I want to stay at a ryokan, but I don't speak Japanese; will I be able to get by?
Whilst it is true that at most ryokan only Japanese is spoken, the more famous ryokan in popular areas that have a history of catering to international guests will have staff that can communicate in English. In addition, at every ryokan available through the JAPANiCAN site, all required information given to you at check-in is written out in English, Korean, and Chinese (traditional & simplified).
Plus, staying at a ryokan could be a great chance to learn and use a couple of Japanese words and greetings--trying a new language always makes a trip a whole lot more fun and rewarding!
Do ryokan have Internet access?
The whole concept of staying at a ryokan differs from that of staying at a typical city hotel; a ryokan is an out-of-the-way place people go in order to relax and forget their everyday worries. As such, ryokan do not come equipped with business-related facilities like Internet, etc. You can take a stay at a ryokan as a chance to get away from it all and enjoy the quiet Japanese scenery.
What do people wear when staying at a ryokan?
In your room you will find a yukata: a type of one-layer kimono, usually worn in summer. Guests (both men and women) wear the yukata when spending time around the ryokan, relaxing in their rooms, walking to nearby shops, and even while sleeping. The yukata comes with a haori (a type of jacket worn over the yukata) and a belt called an obi.
Can I take alcoholic drinks into the ryokan?
As a general rule, guests are not allowed to take their own drinks into a ryokan. Often, ryokan will have vending machines selling alcoholic drinks that guests can use at their convenience.

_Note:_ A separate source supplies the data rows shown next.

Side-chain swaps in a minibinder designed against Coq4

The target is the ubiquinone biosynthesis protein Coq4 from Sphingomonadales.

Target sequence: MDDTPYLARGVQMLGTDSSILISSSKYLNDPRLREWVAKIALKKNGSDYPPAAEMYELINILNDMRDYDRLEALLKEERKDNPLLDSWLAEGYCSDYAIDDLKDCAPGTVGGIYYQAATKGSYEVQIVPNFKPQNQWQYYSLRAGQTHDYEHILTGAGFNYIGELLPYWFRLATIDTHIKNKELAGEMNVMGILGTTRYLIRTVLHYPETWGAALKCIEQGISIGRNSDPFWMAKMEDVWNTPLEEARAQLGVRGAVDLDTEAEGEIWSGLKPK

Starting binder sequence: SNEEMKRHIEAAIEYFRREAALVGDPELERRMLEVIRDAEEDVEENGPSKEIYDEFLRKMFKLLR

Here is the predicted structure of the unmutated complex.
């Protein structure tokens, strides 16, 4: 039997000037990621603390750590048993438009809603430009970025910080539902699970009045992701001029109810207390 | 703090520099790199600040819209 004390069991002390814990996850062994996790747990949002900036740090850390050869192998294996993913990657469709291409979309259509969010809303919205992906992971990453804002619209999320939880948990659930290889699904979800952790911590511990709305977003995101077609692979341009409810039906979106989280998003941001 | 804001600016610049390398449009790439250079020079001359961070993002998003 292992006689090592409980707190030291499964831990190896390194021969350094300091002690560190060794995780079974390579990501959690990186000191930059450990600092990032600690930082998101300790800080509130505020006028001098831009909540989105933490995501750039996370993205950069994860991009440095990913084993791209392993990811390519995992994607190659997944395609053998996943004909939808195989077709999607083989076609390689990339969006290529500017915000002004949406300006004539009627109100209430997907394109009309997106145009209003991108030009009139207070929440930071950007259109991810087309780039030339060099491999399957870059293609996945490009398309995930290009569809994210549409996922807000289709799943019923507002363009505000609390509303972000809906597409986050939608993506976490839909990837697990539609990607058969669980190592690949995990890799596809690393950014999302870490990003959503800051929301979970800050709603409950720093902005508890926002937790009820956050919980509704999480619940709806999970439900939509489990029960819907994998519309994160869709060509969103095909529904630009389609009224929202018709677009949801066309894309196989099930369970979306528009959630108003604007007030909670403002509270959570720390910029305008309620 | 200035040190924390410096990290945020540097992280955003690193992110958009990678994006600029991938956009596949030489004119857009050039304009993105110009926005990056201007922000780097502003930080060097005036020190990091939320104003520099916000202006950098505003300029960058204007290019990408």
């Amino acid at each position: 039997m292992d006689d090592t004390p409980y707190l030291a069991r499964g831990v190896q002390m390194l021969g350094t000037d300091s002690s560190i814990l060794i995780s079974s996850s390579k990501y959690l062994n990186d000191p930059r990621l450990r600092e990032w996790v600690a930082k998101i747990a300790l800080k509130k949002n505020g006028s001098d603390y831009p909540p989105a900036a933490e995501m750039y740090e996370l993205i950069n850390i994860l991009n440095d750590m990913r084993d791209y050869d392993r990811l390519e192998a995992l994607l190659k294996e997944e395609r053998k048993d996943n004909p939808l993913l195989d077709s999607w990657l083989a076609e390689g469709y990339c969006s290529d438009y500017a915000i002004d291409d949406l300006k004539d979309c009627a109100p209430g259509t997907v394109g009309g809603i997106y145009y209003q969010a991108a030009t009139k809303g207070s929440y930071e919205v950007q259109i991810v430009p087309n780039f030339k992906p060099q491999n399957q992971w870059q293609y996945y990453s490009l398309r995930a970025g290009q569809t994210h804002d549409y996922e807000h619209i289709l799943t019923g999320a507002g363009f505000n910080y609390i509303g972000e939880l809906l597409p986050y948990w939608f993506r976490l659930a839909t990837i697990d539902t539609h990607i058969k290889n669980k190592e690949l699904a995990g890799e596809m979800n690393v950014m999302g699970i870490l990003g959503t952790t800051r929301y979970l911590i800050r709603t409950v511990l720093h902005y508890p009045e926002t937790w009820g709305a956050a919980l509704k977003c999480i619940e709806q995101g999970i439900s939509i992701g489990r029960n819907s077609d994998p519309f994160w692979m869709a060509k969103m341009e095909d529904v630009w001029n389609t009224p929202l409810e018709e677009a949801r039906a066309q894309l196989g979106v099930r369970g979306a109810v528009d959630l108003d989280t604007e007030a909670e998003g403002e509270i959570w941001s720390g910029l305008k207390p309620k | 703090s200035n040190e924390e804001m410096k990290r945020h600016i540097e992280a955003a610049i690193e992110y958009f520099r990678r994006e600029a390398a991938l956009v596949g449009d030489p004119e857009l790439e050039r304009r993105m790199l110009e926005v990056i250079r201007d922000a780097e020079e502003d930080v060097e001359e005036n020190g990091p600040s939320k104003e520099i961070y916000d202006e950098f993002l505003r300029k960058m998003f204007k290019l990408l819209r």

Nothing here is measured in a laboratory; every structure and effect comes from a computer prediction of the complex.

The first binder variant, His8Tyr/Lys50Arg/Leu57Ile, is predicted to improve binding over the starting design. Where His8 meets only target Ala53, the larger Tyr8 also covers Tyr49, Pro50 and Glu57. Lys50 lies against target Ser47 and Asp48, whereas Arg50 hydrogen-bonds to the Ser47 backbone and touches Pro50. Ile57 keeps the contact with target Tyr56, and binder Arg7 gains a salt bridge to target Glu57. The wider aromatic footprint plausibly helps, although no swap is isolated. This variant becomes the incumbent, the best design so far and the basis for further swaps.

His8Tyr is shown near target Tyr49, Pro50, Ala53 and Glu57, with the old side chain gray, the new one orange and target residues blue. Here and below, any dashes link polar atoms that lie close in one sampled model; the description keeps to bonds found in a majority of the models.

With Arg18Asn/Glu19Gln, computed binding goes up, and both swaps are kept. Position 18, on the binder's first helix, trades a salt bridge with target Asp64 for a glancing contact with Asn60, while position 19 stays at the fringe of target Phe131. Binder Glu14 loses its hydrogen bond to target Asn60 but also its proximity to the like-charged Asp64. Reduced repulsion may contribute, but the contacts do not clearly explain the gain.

What time is check-in/check-out?
As with most hotels, times vary, but as a general guide you can expect check-in to be around 2:00 p.m. - 3:00 p.m., and check-out to be around 10:00 - 11:00 a.m.
Can you remind me of all those Japanese words you just used?
Sure, here you go:
Ryokan - A Japanese-style traditional inn.
Onsen - Natural hot springs.
Tatami - The type of traditional straw mats that make up the flooring in Japanese-style rooms. Warm enough to sleep on in a nice, soft futon.
Yukata - A one-layer kimono worn by both men and women when staying at a ryokan.
Kaiseki - Traditional multi-course Japanese cuisine.
Omotenashi - Heartfelt, compassionate hospitality.